I started attending meetings in Denver to the ThyCA support group (Thyroid Cancer Survivors Association) since February 2012 and they have been such a source of strength for me. I need to recognize the wonderful facilitators of this group – Carol Condit, JoMarie Bushell and Denise Rivera. These ladies have been so wonderful and welcoming. They have helped me to know the right questions to be asking and all the complex effects that this cancer has on a person. They have provided such great insight and recommendations and I am really glad that I started attending those meetings.
We are so fortunate to have one of the endocrinologist from University of Colorado Hospital, who is able to attend the meetings every few months discussing different issues and that has been so helpful to me. I know that it is a bit of a distance but it is only one day per month and I have been fortunate to schedule appointments around the same day and so it works out for me. I know many people wonder why I would travel that far just to attend a meeting, but for me it is well worth it, because I really needed that local support system to have people who can relate to what I am experiencing and to know that I am not alone in this!

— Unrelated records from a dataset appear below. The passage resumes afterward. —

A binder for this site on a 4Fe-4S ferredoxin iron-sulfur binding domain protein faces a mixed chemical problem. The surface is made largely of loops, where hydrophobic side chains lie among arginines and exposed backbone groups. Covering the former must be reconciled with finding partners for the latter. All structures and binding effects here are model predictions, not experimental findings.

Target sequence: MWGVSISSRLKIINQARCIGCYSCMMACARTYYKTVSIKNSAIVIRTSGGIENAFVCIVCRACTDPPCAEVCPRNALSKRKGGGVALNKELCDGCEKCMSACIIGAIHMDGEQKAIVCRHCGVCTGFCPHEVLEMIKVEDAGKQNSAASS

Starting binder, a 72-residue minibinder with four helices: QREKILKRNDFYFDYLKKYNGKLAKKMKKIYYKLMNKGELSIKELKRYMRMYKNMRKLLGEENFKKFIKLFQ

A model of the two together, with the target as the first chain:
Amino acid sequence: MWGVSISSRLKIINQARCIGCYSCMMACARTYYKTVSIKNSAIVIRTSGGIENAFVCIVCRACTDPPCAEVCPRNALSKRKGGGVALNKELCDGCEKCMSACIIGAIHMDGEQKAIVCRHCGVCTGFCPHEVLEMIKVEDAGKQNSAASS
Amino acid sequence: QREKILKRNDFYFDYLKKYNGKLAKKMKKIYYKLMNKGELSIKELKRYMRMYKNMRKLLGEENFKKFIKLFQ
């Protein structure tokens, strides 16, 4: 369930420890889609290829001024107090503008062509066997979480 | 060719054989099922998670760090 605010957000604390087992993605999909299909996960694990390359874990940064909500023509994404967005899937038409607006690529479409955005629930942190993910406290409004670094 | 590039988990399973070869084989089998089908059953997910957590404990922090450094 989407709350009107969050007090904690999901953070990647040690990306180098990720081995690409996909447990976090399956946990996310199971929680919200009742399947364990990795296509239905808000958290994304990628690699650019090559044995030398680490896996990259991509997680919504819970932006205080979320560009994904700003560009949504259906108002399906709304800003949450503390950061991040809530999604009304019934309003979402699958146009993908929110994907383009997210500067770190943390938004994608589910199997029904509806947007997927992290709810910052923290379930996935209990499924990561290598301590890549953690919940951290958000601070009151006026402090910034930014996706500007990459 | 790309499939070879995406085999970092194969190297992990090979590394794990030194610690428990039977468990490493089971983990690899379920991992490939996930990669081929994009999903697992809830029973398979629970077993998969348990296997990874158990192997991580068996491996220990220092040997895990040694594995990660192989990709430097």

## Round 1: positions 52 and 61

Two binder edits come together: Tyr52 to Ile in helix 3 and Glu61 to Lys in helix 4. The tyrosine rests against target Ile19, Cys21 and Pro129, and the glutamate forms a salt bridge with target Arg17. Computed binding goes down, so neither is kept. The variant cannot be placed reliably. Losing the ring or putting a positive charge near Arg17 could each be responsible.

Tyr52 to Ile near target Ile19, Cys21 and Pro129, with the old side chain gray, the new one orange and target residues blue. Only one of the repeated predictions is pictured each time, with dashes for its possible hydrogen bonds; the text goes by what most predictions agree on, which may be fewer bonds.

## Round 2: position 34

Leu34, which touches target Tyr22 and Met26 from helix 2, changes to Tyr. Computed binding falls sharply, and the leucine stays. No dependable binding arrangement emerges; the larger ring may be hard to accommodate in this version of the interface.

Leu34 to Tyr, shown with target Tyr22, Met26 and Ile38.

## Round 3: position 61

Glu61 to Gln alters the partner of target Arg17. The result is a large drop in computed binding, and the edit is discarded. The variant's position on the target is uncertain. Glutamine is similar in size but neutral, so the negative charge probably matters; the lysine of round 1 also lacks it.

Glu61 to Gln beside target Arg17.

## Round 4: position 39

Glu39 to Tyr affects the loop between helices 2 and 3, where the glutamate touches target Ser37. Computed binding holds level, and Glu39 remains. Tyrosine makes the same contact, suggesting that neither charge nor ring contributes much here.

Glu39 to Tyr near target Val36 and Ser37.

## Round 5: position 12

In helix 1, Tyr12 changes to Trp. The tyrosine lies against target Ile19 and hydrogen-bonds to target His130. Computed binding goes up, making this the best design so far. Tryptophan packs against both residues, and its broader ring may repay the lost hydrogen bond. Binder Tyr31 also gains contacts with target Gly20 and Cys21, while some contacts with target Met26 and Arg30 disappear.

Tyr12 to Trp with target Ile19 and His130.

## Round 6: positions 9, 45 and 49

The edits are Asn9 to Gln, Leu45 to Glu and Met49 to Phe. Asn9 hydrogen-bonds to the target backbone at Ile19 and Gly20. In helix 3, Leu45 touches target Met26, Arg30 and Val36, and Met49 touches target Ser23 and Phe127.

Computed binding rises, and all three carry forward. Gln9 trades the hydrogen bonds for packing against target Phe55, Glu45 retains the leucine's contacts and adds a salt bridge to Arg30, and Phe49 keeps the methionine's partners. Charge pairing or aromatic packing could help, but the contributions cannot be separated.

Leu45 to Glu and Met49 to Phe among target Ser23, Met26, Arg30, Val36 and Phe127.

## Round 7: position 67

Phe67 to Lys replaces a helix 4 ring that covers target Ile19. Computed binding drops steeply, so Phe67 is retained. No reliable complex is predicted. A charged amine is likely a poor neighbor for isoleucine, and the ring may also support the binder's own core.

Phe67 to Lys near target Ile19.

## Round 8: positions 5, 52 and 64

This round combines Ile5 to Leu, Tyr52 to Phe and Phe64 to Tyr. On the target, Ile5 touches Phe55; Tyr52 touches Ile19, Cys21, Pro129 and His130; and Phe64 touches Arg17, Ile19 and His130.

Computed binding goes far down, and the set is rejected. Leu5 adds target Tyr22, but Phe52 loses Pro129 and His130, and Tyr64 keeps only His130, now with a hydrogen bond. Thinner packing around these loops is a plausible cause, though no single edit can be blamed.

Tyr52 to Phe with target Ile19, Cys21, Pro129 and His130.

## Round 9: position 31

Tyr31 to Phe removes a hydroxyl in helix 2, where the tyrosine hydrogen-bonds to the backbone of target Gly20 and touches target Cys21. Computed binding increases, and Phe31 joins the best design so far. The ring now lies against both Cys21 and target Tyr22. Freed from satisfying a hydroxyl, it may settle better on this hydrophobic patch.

I have also been online to some other support sites as well and have been able to tell others about the wonderful doctors at UCH. Such sites as Inspire, Light of Light Foundation Facebook group, and others as well and have learned so much from everyone there. It has been so wonderful to have a community of people whom you have never met, but yet they understand exactly what you are going through. Many of these individuals have been such a positive light of insight and inspiration for me. I have had to learn a lot about this disease on my own, because doctors simply don’t have the time to tell you everything. These support groups have been such great facilitators in helping others to know what is a normal thing or not and things to be asking your doctors. We inspire one another to keep up the fight and to not let cancer win!

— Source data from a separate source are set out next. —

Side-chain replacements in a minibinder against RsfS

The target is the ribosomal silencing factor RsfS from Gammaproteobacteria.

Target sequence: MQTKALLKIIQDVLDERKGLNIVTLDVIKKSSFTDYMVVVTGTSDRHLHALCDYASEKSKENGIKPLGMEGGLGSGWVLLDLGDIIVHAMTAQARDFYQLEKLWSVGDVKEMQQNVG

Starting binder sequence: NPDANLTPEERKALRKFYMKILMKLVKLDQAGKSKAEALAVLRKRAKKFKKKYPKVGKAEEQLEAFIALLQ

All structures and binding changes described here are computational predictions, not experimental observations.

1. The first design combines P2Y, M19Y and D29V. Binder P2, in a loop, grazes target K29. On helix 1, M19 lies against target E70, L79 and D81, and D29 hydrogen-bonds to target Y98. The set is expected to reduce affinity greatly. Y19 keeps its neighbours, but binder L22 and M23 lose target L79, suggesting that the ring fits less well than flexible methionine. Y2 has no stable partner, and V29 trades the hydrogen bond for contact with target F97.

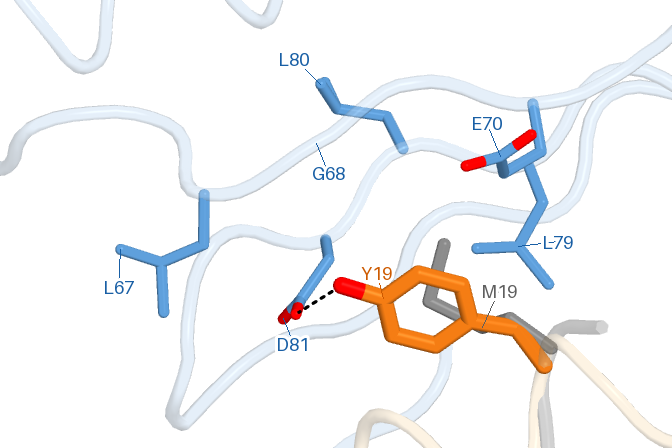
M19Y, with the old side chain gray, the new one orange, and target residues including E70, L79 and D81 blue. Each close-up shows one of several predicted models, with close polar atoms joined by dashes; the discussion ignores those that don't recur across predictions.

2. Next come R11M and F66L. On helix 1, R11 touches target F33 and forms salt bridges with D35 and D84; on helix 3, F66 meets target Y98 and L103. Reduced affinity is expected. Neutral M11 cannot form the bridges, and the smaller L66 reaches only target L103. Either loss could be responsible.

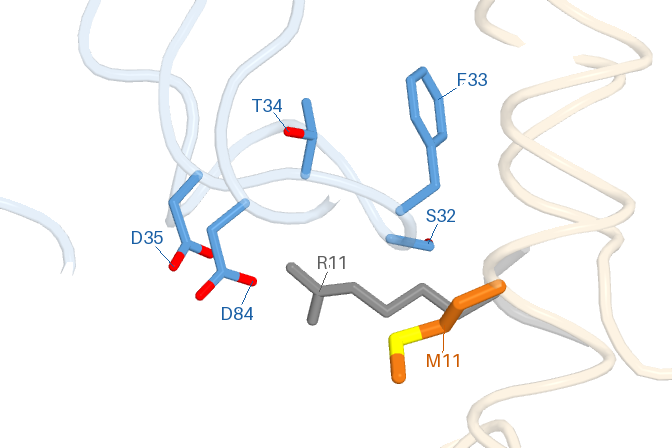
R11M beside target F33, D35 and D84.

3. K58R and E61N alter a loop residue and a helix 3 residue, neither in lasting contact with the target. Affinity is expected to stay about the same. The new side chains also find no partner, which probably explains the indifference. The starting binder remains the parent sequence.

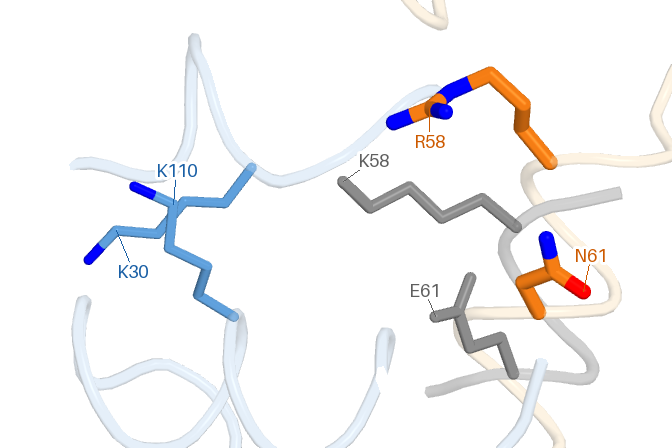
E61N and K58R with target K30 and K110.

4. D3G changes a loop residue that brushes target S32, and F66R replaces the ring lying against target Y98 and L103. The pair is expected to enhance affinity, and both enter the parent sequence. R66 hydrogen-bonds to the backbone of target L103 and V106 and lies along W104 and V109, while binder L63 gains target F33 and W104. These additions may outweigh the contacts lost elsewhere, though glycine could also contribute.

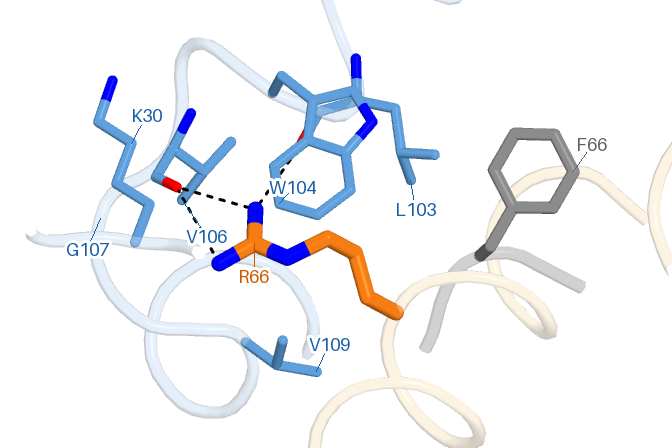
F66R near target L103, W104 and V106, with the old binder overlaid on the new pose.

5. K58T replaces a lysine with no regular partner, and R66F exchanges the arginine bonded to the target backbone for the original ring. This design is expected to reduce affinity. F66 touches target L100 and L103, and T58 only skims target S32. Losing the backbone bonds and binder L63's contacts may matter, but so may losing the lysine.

We have lost many members to this awful cancer and yet through all their challenges and trials they continue to be such a positive influence pushing us to keep moving forward and their circumstances never weighs them down. Some of these warriors have literally been to hell and back with all that this cancer has put them through draining them physically and emotionally. Nevertheless, even in their last moments they continue to provide support and hope for others and it is my hope that I can be a light and inspiration like that for others. These support groups have been such a lifeline for me. I feel so privileged to be a part of these groups and appreciate each and every member, because we are uniquely bonded by similar circumstances; support groups are such an important component in dealing with cancer.